WHAT TO DO -> From the line containing "Step 1 is heavy-chain" through the last line of the records below, each line is to be repeated exactly; pictures are to be omitted.
Start of Block
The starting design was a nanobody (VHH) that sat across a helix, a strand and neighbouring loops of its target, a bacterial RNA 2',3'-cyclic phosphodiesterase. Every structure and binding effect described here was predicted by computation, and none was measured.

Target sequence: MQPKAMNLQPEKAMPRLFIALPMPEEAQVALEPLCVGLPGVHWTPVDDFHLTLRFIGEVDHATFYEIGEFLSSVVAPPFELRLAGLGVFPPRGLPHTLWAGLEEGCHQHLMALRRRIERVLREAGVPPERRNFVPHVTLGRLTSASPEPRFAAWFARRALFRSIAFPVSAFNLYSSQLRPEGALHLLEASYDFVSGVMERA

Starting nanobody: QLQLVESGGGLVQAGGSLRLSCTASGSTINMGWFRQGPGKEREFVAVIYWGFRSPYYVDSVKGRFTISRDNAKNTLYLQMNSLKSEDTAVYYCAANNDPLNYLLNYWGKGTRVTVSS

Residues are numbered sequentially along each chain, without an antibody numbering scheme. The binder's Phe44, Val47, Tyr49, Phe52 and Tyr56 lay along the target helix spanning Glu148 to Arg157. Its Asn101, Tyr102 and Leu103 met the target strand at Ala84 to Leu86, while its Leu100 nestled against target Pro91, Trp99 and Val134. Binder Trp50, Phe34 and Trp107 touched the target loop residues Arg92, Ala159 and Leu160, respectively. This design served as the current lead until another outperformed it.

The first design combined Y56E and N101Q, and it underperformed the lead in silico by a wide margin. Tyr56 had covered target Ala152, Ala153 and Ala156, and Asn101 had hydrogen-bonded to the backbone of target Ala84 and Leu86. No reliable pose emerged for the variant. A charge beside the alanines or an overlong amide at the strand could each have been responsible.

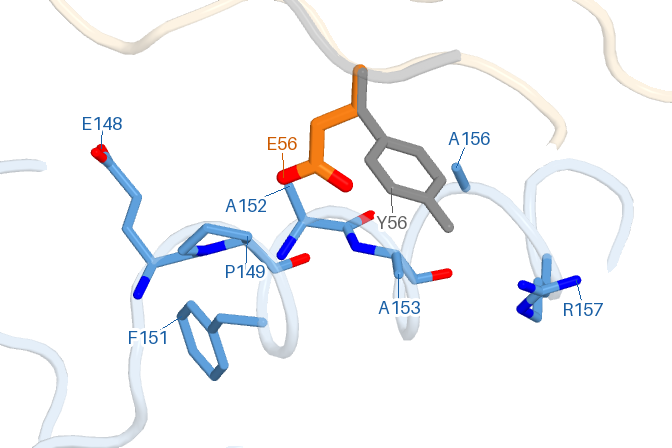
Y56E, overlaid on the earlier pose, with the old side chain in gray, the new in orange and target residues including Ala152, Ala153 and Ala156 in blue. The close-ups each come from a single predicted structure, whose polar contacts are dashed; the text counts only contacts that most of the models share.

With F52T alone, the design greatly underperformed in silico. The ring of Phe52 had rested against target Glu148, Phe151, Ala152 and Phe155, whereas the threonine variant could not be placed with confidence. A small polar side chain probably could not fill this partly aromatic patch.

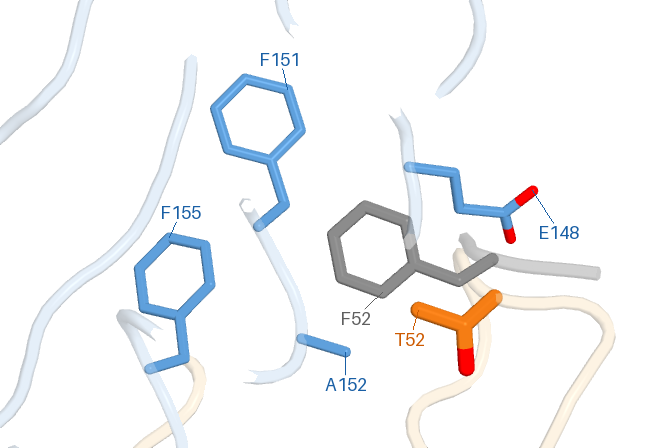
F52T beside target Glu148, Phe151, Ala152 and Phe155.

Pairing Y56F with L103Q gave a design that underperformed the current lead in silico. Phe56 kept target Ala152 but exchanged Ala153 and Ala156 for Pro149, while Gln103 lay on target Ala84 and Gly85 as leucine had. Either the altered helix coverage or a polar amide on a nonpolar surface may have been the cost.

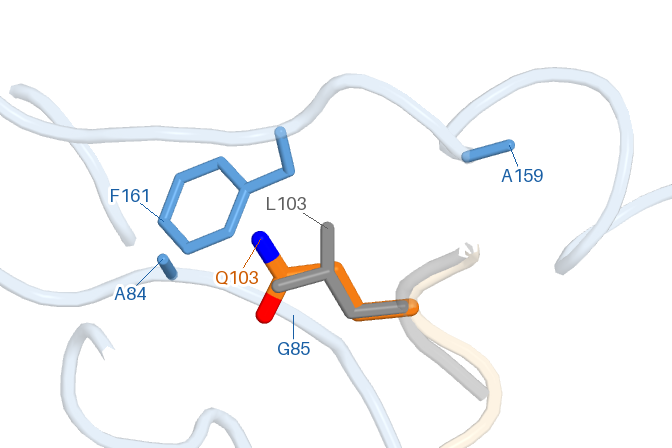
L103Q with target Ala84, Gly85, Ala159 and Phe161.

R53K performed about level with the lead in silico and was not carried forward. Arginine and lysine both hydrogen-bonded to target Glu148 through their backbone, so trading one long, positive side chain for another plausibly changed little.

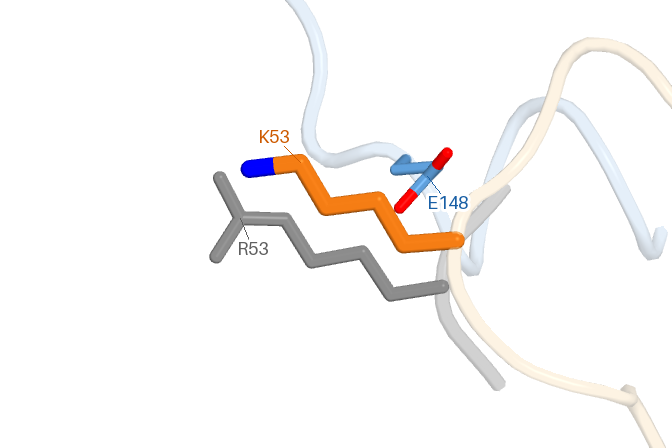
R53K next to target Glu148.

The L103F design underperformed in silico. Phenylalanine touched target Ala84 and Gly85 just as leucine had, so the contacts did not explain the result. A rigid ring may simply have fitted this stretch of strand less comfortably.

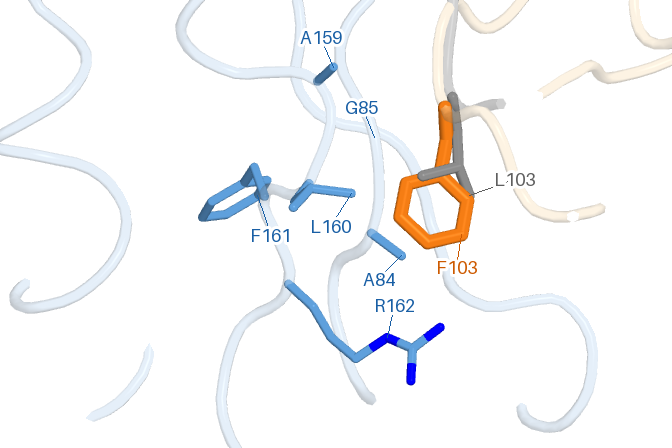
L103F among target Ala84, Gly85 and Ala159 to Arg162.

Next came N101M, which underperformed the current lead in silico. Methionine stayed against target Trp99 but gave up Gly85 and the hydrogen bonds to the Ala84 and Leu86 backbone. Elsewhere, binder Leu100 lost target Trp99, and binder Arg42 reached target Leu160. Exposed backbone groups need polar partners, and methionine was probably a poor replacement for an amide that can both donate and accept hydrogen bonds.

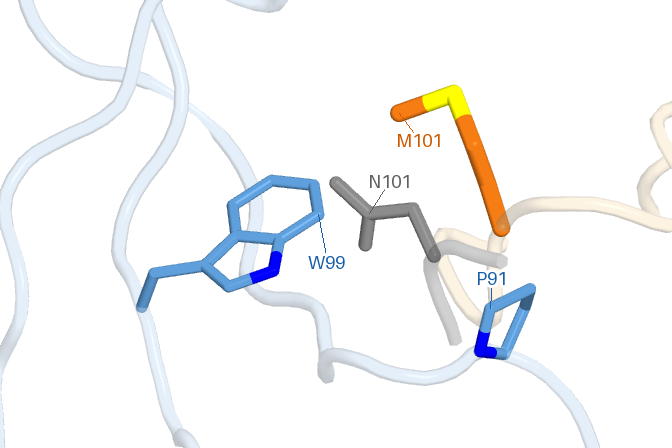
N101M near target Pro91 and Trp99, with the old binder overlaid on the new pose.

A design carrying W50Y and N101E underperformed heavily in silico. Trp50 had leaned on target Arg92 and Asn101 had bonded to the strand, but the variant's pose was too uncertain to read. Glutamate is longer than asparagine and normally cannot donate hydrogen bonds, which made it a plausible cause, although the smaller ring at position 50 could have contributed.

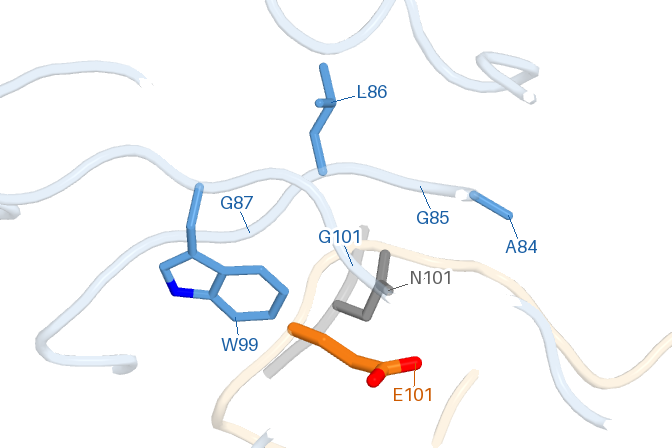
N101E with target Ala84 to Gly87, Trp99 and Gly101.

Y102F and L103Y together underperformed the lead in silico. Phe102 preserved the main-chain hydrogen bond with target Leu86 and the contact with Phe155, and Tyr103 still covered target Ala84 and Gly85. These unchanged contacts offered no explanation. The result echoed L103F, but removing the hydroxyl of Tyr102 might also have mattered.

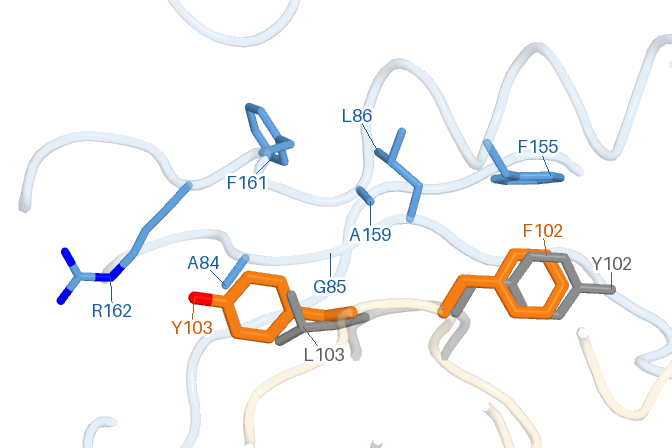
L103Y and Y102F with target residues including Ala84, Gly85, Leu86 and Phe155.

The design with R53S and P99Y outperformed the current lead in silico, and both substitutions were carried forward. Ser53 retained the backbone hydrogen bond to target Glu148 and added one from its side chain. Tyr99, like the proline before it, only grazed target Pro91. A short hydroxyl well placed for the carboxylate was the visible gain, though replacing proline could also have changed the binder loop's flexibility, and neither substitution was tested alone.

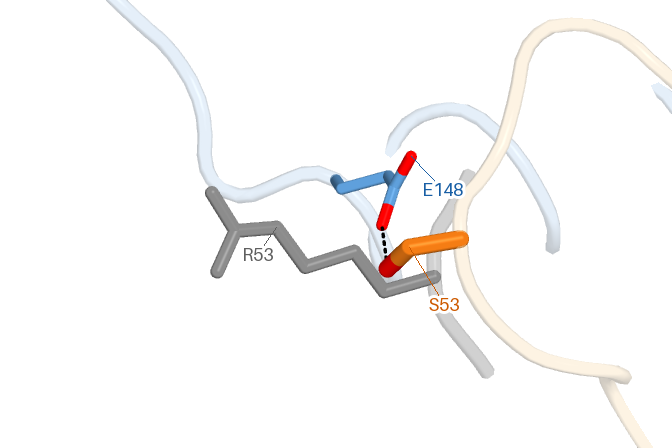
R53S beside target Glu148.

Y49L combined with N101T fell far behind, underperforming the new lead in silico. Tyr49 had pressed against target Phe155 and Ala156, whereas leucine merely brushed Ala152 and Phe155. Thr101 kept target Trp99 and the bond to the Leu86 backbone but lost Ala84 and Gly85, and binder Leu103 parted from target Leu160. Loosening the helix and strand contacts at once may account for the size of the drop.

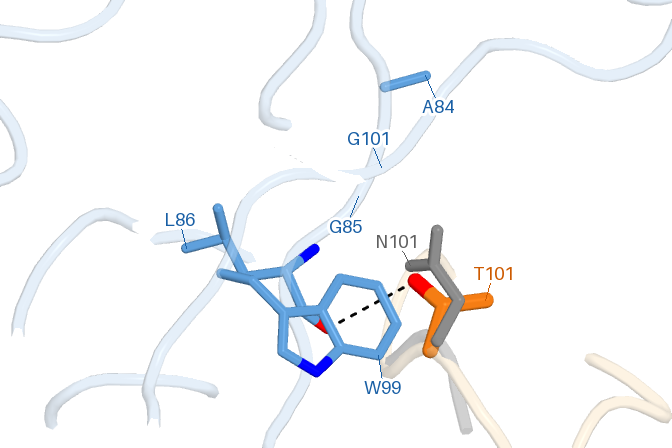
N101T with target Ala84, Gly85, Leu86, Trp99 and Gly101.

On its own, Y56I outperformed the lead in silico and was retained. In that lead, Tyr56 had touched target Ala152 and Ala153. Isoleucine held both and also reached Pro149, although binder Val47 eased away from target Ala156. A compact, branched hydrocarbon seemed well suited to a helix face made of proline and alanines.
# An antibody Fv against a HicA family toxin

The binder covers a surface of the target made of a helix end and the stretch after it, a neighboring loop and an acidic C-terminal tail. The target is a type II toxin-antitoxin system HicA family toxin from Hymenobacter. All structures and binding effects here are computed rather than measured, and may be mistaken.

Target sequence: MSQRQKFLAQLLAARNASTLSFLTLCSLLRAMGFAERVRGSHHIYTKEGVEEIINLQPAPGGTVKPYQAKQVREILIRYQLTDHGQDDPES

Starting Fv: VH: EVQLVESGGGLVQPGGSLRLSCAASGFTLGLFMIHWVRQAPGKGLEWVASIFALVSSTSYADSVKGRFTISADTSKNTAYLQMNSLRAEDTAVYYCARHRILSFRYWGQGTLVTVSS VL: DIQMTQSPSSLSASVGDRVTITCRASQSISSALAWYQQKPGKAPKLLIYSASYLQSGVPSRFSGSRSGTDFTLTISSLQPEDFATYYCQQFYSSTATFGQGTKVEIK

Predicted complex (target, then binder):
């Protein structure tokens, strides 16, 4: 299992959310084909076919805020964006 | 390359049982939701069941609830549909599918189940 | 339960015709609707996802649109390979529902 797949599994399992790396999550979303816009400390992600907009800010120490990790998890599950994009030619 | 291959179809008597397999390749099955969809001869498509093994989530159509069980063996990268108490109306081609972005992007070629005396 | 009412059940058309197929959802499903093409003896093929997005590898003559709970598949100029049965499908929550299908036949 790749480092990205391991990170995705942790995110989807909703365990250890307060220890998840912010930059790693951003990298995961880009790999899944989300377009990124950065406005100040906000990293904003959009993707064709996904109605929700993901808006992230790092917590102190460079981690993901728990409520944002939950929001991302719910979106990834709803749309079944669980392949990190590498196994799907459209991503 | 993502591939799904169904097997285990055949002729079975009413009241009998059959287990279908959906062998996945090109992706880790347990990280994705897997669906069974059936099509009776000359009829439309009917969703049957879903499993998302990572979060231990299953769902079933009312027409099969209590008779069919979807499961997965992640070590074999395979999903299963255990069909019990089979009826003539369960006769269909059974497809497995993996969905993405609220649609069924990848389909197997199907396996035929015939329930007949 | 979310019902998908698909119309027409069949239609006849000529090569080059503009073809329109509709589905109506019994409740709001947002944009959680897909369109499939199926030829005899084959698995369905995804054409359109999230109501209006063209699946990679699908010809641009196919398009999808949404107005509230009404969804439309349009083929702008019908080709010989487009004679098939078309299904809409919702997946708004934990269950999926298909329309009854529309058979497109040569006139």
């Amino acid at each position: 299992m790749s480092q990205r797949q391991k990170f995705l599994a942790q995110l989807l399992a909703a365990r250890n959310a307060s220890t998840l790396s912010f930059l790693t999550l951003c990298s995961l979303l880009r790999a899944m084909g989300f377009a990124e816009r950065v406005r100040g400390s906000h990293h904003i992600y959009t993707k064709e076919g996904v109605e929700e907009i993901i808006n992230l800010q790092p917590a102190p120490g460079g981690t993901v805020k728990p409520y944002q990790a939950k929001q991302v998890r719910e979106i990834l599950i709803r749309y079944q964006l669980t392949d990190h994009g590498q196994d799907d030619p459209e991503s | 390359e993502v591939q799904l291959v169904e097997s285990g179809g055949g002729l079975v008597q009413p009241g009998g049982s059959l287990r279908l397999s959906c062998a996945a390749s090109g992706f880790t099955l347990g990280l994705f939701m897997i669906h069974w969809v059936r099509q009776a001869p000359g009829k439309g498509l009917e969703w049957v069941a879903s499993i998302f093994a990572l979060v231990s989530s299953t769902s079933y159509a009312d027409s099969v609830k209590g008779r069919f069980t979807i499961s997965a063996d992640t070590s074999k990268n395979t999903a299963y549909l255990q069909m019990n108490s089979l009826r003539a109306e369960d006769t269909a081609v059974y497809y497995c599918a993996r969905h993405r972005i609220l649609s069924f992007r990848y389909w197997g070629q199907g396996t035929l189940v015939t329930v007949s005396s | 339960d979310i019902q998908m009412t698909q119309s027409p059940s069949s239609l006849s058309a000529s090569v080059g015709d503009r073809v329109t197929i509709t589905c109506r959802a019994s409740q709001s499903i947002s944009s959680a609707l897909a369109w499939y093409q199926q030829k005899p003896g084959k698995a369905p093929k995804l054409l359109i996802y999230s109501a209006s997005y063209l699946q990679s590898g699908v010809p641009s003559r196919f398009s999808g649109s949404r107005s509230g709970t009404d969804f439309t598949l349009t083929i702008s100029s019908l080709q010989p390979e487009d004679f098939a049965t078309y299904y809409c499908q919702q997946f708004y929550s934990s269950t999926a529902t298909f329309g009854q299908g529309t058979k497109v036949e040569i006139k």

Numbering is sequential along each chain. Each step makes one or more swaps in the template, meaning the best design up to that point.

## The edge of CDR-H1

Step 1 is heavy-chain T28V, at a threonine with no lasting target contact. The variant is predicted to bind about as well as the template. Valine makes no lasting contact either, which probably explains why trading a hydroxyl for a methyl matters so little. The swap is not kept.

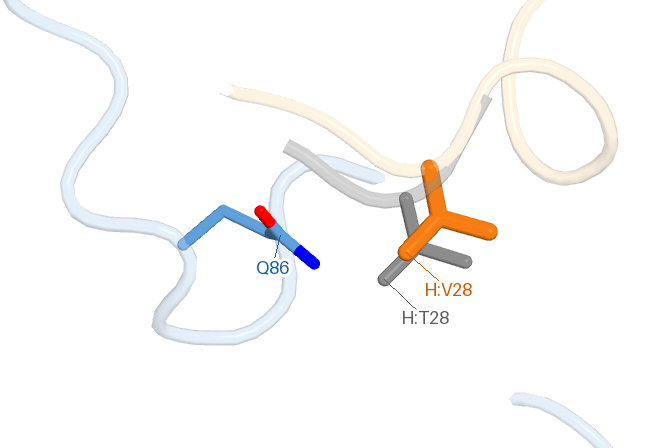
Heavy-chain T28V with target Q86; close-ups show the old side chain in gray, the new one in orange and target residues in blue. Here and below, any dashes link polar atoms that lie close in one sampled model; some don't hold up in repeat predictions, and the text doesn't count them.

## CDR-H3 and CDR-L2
End of Block
ANSWER SPACE ->
Step 1 is heavy-chain T28V, at a threonine with no lasting target contact. The variant is predicted to bind about as well as the template. Valine makes no lasting contact either, which probably explains why trading a hydroxyl for a methyl matters so little. The swap is not kept.

Heavy-chain T28V with target Q86; close-ups show the old side chain in gray, the new one in orange and target residues in blue. Here and below, any dashes link polar atoms that lie close in one sampled model; some don't hold up in repeat predictions, and the text doesn't count them.

## CDR-H3 and CDR-L2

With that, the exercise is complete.